Smith Justine R, Thorne Jennifer E, Flaxel Christina J, Jain Nieraj, Kim Stephen J, Maguire Maureen G, Patel Shriji, Weng Christina Y, Yeh Steven, Kim Leo A
College of Medicine and Public Health, Flinders University, Adelaide, South Australia.
Department of Ophthalmology, The Wilmer Eye Institute, The Johns Hopkins University School of Medicine, Baltimore, Maryland.
Ophthalmology. 2024 Sep;131(9):1107-1120. doi: 10.1016/j.ophtha.2024.02.019. Epub 2024 Apr 20.
To review the evidence on the effectiveness and complications of periocular and intraocular corticosteroid therapies for noninfectious uveitic macular edema.
A literature search of the PubMed database was conducted last in December 2021 and a post-assessment search was conducted in March 2023. The searches were limited to articles published in English and no date restrictions were imposed. The combined searches yielded 739 citations; 53 articles were selected for inclusion because the studies (1) evaluated periocular corticosteroid injection, intraocular corticosteroid injection or implant, suprachoroidal corticosteroid injection, or a combination thereof for uveitic macular edema; (2) had outcomes that included visual acuity (VA) or macular edema assessed clinically or imaged by OCT or fluorescein angiography; and (3) included more than 20 patients.

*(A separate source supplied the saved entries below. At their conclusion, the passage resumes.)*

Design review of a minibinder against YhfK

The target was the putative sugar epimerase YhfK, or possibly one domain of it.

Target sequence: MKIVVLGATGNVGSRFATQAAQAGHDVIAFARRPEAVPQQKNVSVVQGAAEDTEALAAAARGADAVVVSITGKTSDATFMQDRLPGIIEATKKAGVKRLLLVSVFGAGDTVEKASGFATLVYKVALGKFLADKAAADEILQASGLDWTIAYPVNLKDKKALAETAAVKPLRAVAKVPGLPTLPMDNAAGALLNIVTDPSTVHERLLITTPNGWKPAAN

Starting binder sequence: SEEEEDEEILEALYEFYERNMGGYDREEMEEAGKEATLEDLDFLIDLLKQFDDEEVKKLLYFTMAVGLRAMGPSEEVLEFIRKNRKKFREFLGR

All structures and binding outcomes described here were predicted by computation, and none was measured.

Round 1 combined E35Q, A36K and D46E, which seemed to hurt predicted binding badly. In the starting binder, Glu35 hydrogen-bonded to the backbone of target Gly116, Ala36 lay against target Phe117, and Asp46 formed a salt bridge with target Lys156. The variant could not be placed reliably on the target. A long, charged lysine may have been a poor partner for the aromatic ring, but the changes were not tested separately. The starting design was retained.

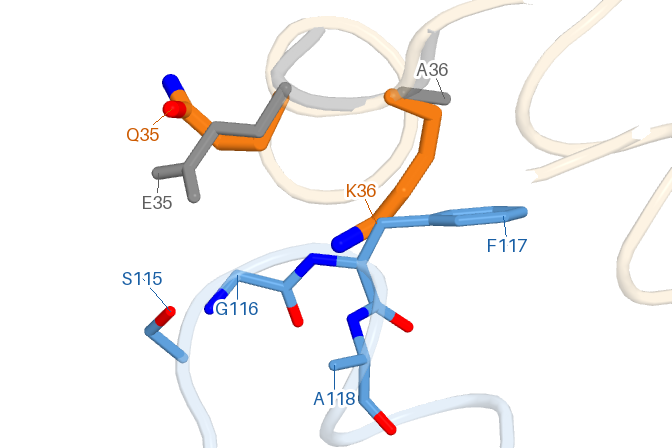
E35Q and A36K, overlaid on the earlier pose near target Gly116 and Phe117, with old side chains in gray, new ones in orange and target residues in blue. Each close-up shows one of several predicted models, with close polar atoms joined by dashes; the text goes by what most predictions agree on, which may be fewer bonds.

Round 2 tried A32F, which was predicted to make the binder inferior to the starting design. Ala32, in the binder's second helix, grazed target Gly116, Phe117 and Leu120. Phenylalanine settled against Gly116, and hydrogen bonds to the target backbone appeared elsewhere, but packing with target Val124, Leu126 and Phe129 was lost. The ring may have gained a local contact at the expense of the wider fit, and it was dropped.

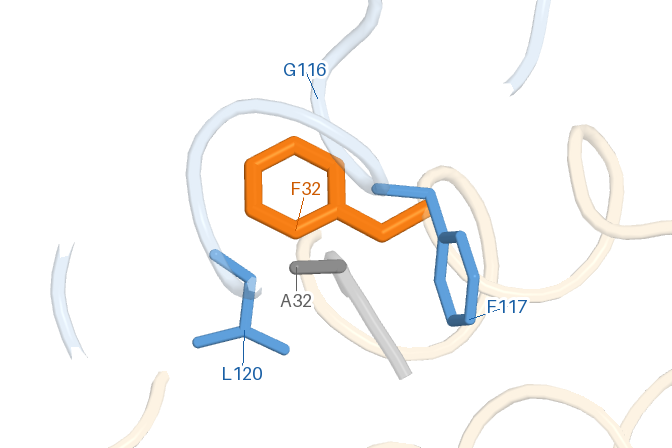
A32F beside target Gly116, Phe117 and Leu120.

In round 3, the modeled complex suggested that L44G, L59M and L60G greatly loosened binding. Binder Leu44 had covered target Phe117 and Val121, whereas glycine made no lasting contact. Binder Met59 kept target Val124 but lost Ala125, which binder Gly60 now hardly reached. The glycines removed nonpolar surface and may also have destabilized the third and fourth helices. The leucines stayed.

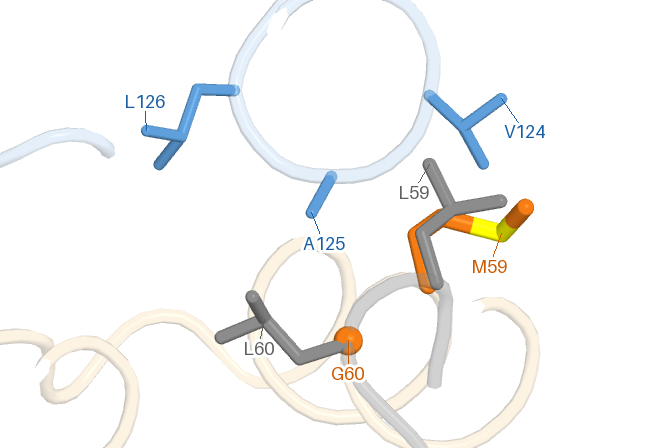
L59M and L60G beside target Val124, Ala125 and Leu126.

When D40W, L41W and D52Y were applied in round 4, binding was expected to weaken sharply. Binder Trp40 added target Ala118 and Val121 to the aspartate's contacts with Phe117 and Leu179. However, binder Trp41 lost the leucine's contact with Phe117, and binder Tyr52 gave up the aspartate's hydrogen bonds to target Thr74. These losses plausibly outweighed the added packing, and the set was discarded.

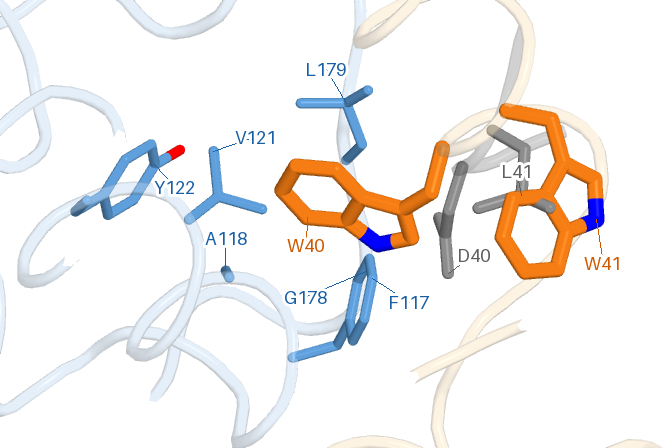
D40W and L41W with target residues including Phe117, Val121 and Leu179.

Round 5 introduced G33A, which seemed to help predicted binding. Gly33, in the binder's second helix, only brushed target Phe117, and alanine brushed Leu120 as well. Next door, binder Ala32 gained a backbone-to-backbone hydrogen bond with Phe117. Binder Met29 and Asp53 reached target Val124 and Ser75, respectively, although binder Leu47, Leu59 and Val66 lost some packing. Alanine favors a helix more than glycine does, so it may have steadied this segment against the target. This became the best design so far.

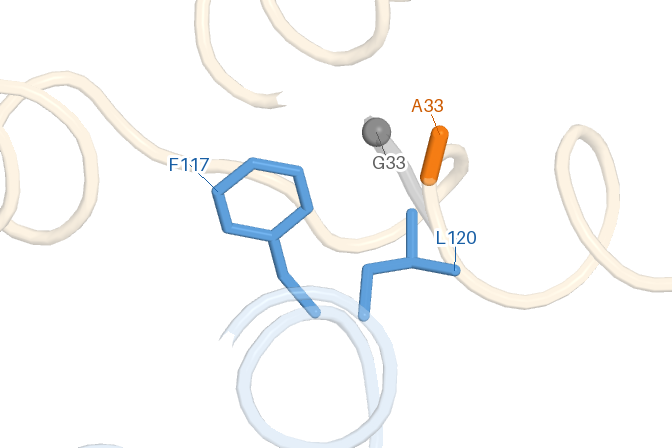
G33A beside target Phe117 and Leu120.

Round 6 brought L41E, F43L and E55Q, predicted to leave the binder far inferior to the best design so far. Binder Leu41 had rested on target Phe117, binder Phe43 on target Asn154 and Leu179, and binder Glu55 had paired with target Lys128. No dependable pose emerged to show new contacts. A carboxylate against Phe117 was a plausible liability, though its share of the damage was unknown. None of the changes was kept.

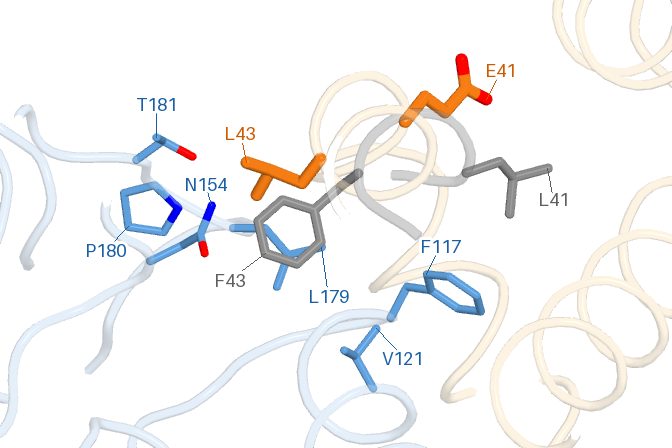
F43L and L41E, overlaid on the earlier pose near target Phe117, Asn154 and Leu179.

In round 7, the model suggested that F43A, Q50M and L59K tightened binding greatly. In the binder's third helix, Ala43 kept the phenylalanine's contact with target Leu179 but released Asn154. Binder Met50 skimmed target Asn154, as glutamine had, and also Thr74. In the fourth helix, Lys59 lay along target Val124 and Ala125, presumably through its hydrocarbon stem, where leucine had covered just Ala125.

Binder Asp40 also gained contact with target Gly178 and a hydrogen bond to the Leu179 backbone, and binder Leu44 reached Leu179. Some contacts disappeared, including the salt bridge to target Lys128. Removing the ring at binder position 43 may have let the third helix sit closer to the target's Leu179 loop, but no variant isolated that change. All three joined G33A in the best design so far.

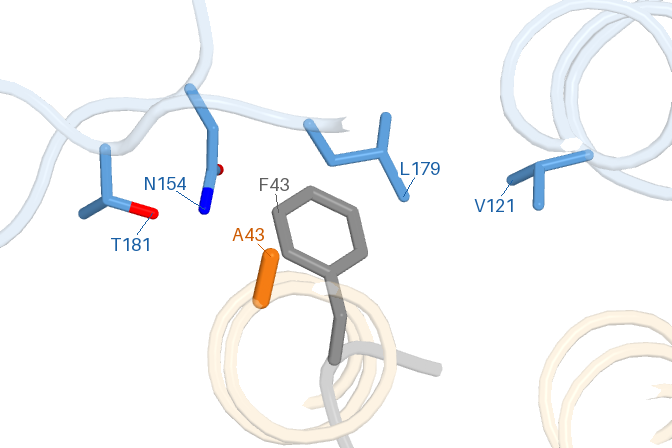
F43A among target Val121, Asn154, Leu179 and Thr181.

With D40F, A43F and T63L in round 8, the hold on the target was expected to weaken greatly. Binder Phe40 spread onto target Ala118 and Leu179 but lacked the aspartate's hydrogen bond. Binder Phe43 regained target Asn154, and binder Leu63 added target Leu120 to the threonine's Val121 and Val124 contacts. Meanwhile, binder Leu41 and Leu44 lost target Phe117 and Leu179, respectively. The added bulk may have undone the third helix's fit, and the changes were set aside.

This assessment reviewed 23 articles that provided level I or level II evidence from 18 studies on the use of periocular, suprachoroidal, and intravitreal triamcinolone acetonide injections and intravitreal dexamethasone and fluocinolone acetonide implants or inserts in noninfectious uveitic macular edema. These reports consistently demonstrated that all investigated periocular and intraocular corticosteroid therapies improved VA, macular structure, or both. One comparative study showed that intravitreal triamcinolone acetonide injection and the dexamethasone intravitreal implant had effectiveness superior to that of periocular triamcinolone acetonide injection for these outcomes. As a group, the studies highlighted the potential for these therapies to elevate intraocular pressure and to accelerate cataract formation.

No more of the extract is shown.